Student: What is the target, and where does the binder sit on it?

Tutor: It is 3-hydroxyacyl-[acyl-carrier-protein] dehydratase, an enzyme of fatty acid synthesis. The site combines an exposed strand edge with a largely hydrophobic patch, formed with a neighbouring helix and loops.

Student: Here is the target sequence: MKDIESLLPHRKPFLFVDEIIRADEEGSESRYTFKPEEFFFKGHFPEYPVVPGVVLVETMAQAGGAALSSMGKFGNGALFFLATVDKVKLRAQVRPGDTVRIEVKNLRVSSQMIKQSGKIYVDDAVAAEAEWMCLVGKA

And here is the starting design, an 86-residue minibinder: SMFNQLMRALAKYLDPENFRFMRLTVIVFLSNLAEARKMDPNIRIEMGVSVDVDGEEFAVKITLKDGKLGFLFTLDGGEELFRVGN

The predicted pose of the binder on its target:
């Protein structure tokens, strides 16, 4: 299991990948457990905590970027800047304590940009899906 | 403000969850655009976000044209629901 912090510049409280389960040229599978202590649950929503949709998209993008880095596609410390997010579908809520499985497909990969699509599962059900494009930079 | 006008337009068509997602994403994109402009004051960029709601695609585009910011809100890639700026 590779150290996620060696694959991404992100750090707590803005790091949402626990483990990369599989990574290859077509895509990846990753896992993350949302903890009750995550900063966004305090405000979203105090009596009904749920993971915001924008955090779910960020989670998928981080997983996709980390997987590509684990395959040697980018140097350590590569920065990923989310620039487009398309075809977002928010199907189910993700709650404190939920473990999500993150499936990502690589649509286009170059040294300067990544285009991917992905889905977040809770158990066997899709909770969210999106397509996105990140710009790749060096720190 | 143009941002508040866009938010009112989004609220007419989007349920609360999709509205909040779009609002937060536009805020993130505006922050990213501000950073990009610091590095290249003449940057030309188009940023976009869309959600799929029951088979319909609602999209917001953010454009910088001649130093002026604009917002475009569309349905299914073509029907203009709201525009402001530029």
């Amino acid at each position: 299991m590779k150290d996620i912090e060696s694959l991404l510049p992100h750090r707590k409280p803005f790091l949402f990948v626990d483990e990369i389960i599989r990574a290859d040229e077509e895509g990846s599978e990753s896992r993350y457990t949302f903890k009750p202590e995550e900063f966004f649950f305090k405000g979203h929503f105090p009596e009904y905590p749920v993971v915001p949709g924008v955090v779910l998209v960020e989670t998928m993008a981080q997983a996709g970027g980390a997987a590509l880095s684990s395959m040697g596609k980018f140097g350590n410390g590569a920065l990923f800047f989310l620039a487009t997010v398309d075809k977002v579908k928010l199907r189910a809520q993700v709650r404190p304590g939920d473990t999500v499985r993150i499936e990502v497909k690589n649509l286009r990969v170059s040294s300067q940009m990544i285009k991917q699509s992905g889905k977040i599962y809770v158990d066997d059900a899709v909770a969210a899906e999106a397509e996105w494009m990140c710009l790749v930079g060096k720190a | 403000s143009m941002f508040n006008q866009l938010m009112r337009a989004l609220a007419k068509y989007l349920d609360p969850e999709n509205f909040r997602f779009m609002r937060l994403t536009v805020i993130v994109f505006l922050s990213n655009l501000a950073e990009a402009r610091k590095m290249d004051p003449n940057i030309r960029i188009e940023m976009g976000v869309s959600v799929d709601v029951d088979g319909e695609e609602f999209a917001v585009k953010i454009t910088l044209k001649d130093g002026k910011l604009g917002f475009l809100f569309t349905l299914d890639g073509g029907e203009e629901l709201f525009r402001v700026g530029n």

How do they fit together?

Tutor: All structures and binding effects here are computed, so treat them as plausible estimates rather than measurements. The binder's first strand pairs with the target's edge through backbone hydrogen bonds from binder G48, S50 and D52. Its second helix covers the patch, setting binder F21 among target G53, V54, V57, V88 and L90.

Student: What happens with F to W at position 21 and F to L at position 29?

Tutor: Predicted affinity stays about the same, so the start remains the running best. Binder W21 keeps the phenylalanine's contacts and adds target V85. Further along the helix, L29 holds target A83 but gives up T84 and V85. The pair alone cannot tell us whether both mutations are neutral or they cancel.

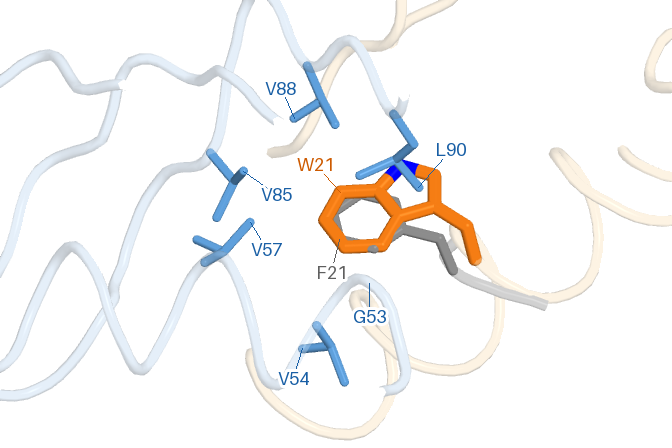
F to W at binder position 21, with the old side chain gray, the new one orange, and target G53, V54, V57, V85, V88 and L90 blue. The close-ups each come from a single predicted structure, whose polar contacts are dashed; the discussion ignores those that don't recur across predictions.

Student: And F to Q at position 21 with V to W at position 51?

**Description of the task**
Say how many lines in the listing above include the word "target". Nothing but the number is needed.

**Answer for the task**
6